I'll start with the variables lattop, lonleft, lonright, width and height for the bounding box of the geojson and the dimensions of the image. I haven't yet occupied myself with calculating a good height from the difference in latutude. So the height is just estimated to be big enough to fit the image. The rest should be clear from the code:
var xym = d3.geo.mercator();
// Coordinates of Flanders
var lattop = 51.6;
var lonleft = 2.4;
var lonright = 7.7;
var width = 1500;
var height =1000;
// make the scale so that the difference of longitude is
// exactly the width of the image
var scale = 360*width/(lonright-lonleft);
xym.scale(scale);
// translate the origin of the map to [0,0] as a start,
// not to the now meaningless default of [480,250]
xym.translate([0,0]);
// check where your top left coordinate is projected
var trans = xym([lonleft,lattop]);
// translate your map in the negative direction of that result
xym.translate([-1*trans[0],-1*trans[1]]);
var path = d3.geo.path().projection(xym);
var svg = d3.select("body").append("svg").attr("width",width).attr("height",height);
Note, if you go over the date line (180 degrees), you will have to take the overflow into account.
Given this:
xy = d3.geo.mercator().scale(someScale).translate([0, 0]);
someScale is the pixel width of the entire world when projected using the mercator projection.
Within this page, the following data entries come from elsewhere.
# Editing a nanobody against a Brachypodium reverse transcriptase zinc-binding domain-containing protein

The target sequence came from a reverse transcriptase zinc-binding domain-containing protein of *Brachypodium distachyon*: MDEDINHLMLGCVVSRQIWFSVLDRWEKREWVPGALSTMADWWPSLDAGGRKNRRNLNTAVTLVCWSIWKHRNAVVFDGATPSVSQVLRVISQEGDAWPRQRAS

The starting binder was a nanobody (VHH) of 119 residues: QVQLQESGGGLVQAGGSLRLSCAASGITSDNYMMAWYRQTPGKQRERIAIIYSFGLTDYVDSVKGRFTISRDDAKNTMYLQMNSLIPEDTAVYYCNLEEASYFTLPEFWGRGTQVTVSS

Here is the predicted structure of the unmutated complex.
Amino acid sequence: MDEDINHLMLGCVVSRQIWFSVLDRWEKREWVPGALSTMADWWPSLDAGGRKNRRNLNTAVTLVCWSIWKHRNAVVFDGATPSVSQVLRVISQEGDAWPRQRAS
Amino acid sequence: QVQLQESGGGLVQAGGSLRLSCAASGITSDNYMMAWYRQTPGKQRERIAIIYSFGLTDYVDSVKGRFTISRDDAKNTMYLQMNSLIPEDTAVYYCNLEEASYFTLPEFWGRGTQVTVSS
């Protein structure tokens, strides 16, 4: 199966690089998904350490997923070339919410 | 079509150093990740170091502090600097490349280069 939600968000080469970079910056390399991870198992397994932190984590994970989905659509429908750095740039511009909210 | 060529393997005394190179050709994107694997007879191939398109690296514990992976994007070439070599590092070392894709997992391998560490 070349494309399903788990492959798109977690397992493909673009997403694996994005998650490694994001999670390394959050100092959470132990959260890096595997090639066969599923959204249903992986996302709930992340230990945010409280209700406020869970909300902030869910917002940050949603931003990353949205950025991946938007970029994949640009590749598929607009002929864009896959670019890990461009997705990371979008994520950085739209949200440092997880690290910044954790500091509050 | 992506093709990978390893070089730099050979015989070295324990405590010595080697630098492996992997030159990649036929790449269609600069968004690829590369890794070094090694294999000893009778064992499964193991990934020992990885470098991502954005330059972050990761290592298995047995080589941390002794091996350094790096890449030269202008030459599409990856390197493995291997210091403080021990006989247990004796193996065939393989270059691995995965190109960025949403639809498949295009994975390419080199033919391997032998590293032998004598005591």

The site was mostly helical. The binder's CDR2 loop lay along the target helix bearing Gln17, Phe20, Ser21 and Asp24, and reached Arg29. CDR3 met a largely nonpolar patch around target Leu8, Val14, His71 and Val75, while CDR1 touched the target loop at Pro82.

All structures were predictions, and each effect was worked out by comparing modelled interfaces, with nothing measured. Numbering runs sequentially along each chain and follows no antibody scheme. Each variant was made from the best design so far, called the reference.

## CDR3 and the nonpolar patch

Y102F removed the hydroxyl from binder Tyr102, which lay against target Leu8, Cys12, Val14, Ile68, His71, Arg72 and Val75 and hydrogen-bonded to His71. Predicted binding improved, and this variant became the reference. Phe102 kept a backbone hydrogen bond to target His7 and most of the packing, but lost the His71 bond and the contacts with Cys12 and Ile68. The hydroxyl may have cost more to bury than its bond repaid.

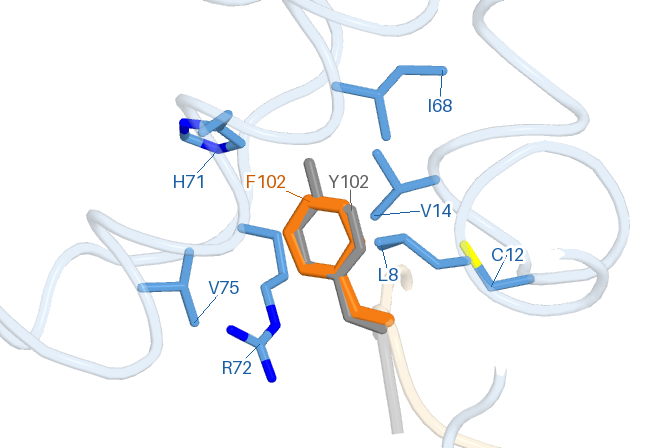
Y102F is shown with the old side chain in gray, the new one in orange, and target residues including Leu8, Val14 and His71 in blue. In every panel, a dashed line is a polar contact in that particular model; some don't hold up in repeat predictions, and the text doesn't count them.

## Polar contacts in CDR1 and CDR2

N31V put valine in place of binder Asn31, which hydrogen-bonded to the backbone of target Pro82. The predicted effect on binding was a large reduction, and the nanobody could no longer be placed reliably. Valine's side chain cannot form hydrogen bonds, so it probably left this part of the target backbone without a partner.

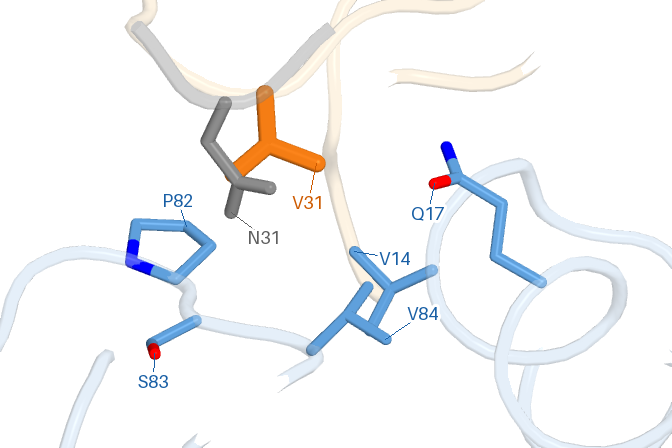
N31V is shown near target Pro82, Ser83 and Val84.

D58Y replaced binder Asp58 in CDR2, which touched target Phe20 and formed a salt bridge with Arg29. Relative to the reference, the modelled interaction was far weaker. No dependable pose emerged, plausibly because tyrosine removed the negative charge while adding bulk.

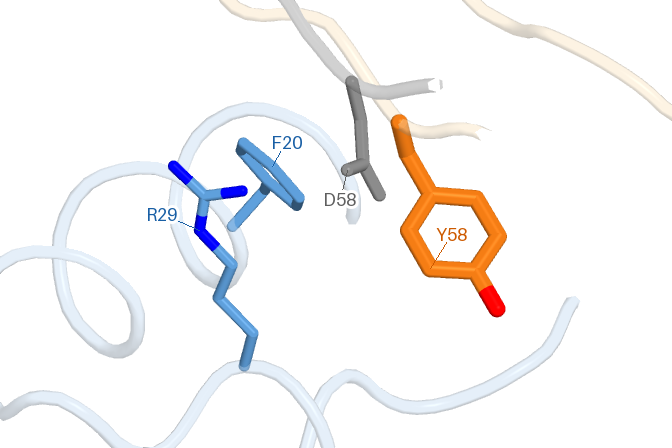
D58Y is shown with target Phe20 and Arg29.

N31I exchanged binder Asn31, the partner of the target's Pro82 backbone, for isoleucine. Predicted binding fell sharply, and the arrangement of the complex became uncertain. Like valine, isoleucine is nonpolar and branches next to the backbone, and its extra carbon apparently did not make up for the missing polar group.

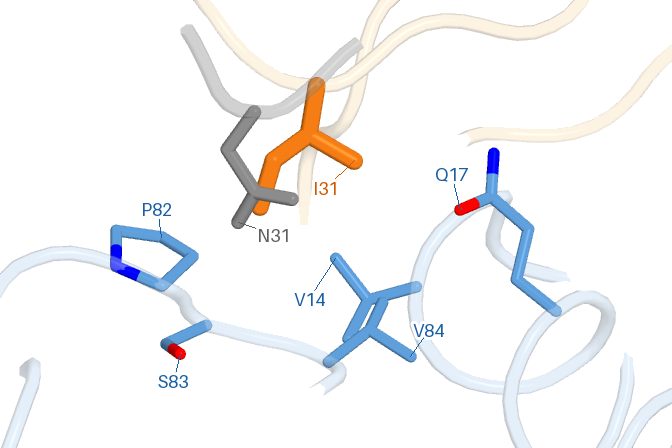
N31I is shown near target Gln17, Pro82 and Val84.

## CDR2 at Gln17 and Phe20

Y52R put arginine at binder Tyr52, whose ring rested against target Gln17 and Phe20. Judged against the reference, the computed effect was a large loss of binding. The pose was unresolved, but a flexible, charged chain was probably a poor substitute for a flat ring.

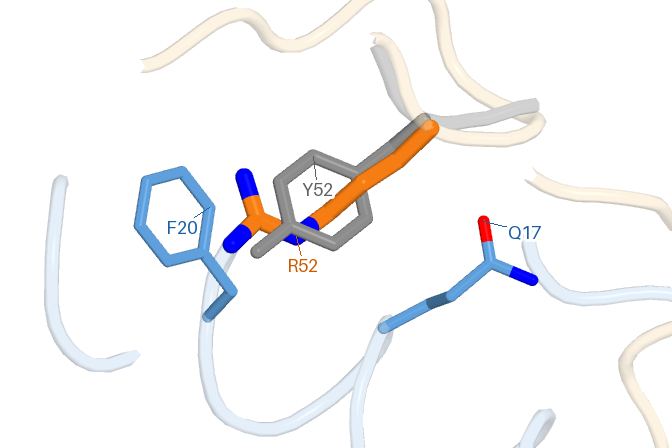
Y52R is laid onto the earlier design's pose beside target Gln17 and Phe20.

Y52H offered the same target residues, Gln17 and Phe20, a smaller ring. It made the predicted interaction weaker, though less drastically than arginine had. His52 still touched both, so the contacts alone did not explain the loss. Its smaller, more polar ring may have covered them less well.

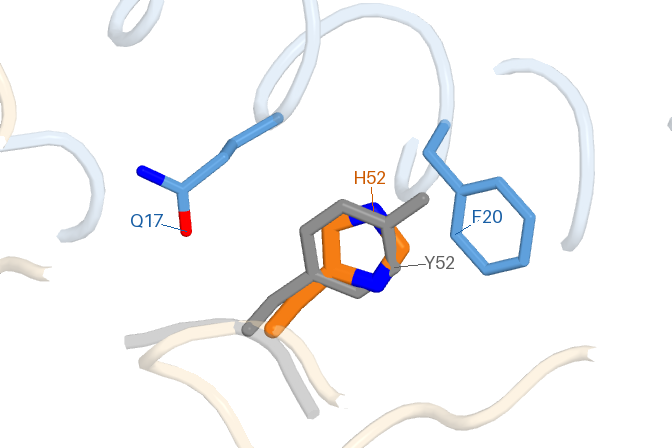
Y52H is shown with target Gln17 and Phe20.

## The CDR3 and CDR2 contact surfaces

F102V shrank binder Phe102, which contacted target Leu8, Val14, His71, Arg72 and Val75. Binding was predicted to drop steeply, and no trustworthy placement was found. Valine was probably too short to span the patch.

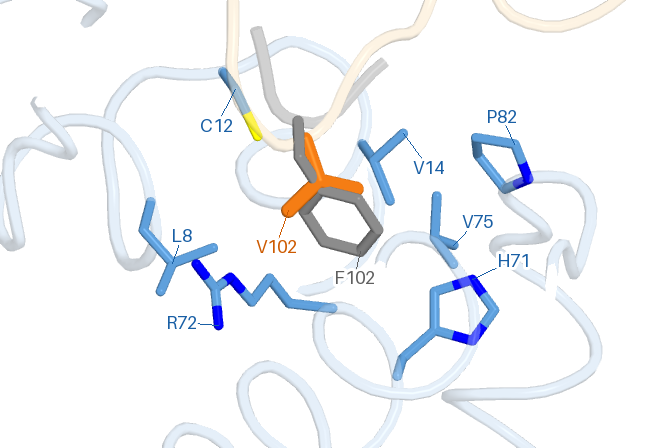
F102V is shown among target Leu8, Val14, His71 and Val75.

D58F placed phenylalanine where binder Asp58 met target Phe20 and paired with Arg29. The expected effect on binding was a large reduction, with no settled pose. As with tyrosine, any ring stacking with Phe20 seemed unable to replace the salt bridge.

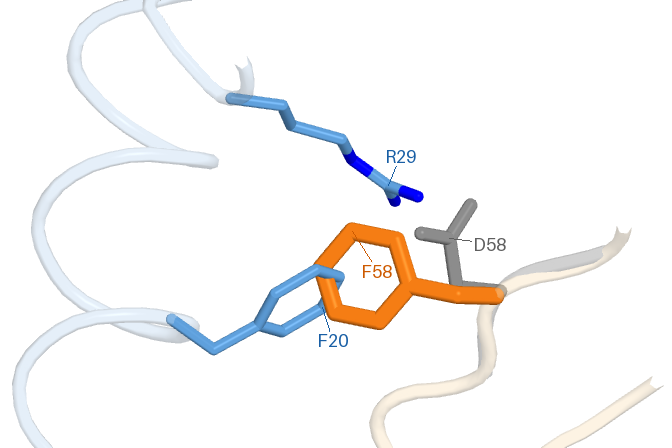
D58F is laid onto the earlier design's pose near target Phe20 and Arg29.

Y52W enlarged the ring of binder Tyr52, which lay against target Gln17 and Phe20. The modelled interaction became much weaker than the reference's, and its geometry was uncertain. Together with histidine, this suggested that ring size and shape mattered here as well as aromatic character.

So, if your json data had outlines for the whole world – spanning from lat/lng -180,90 to latLng 180,-90 – and if someScale was 1024, then the world would be drawn such that it exactly fits within a 1024x1024-pixel square. That's what you see on in this Google Maps view (well... sort of... not quite... read on...).
That's not enough though. When the world is drawn at 1024px, without any translation, lat/lng 0,0 (i.e. the "middle" of the world) will sit at the 0,0 pixel of the projected map (i.e. the top left). Under these conditions, the whole northern hemisphere and western hemisphere have negative x or y values, and therefore fall outside the drawn region. Also, under these conditions, the bottom right of the world (i.e. lat/lng -90, 180) would sit at the exact middle of the 1024x1024 square (i.e. at pixel 512,512).
So, in order to center the world in the square described here, you need to translate the map by half its width in the X and Y directions. I.e. you need
xy = d3.geo.mercator().scale(1024).translate([512, 512]);
That'll give you exactly the Google Map view I linked to.
If your json data only has part of the world (like, nyc or NY state) drawing it with this xy projection will render the outlines in the correct geographic position relative to the entire 1024x1024 world-spanning region. So it would appear rather small, with lots of whitespace.
The challenge is how to scale and translate the projection such that the area in question fills up the 1024x1024 square. And... so far I haven't answered this question, but I hope that this explanation points you in the right direction towards figuring out this math. I'll also try to continue the answer later, when I have more time. :/
There's an example here that gets the bounds of countries from geojson and then scales and translates the map to that country. The code is a bit ugly; there're however efforts to make this easier in the future (see this and this issue).